■ EXERCISE
In the records, each line holding "NKIIDKIIKDLPEFREEVIKEMGEDSEAYKEFQRIADILKKHKGDPEAMKEALYRLRKLQEEVERAAQ" must be reported.

■ Stored items

Content starts

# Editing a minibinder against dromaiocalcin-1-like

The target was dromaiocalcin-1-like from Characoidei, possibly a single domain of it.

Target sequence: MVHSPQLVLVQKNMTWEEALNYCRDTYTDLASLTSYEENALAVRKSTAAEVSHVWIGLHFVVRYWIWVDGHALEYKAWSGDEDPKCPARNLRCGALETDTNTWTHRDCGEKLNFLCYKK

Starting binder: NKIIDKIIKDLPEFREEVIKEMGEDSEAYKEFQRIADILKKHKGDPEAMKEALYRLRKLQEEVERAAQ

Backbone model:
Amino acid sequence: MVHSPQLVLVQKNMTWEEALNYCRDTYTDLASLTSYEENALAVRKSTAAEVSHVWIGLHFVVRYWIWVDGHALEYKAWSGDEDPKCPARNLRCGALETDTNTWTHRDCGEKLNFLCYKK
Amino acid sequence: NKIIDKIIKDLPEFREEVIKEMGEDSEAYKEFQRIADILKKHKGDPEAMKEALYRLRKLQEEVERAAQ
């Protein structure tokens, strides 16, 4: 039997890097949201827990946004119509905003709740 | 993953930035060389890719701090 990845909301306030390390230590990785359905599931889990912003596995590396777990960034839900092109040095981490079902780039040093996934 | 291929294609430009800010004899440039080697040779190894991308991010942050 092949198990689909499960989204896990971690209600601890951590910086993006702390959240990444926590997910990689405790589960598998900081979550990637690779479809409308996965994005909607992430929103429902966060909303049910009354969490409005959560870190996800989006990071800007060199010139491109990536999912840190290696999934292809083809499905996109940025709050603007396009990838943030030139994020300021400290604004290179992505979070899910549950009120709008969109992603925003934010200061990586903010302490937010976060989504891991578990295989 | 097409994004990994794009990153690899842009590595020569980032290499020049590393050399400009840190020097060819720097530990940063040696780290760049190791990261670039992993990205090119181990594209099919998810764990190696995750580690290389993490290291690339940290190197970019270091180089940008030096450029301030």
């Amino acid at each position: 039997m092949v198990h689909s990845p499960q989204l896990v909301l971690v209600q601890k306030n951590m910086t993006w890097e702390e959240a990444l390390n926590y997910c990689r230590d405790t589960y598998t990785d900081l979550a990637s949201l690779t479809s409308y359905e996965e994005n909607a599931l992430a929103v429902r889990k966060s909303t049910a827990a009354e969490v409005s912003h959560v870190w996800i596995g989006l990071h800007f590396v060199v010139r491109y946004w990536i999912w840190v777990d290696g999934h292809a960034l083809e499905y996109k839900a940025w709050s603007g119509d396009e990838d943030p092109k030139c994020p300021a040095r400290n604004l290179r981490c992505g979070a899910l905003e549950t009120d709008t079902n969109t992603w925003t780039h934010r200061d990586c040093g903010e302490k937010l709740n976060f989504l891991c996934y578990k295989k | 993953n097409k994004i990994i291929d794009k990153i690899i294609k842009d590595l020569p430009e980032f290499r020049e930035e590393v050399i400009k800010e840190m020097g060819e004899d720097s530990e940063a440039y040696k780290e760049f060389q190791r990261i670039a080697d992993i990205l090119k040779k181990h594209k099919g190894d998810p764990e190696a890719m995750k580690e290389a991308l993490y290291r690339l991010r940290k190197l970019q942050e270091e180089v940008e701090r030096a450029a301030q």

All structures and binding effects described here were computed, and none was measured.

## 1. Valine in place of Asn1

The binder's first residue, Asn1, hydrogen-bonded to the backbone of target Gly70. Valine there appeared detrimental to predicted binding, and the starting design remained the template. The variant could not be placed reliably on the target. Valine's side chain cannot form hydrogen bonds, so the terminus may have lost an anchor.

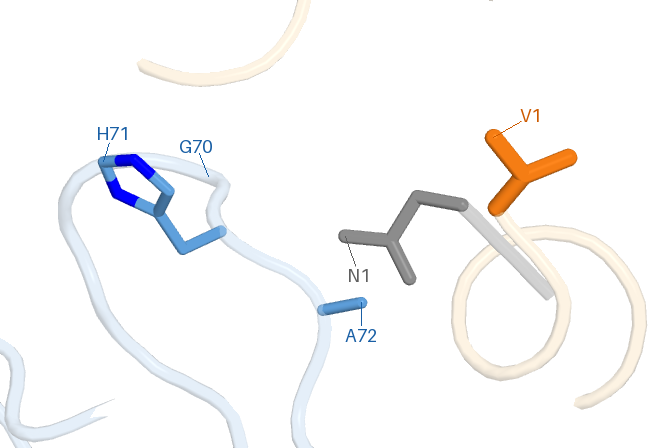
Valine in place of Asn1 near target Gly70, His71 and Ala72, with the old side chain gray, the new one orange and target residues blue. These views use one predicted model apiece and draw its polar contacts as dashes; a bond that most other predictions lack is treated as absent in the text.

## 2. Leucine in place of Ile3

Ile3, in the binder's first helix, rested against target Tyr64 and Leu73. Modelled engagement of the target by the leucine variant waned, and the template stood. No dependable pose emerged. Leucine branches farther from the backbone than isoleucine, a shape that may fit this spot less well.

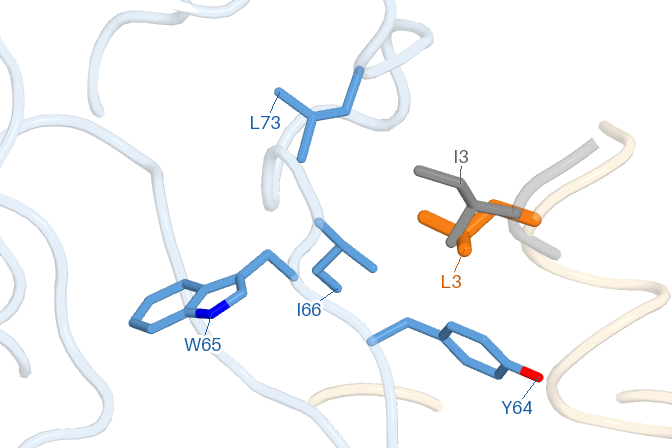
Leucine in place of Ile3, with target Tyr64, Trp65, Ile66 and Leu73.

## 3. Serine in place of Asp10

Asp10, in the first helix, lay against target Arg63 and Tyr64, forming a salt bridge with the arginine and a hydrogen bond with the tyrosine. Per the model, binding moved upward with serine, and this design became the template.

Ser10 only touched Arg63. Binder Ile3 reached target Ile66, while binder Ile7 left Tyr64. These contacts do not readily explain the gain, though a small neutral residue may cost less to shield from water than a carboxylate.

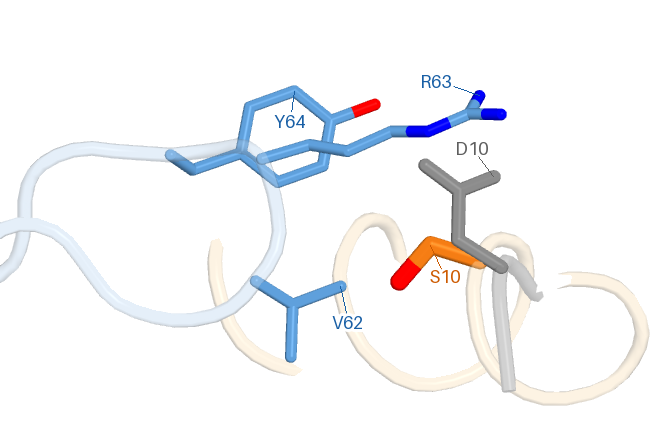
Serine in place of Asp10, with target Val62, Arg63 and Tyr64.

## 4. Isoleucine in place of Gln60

Content ends

■ RESPONSE TO THE EXERCISE
Starting binder: NKIIDKIIKDLPEFREEVIKEMGEDSEAYKEFQRIADILKKHKGDPEAMKEALYRLRKLQEEVERAAQ
Amino acid sequence: NKIIDKIIKDLPEFREEVIKEMGEDSEAYKEFQRIADILKKHKGDPEAMKEALYRLRKLQEEVERAAQ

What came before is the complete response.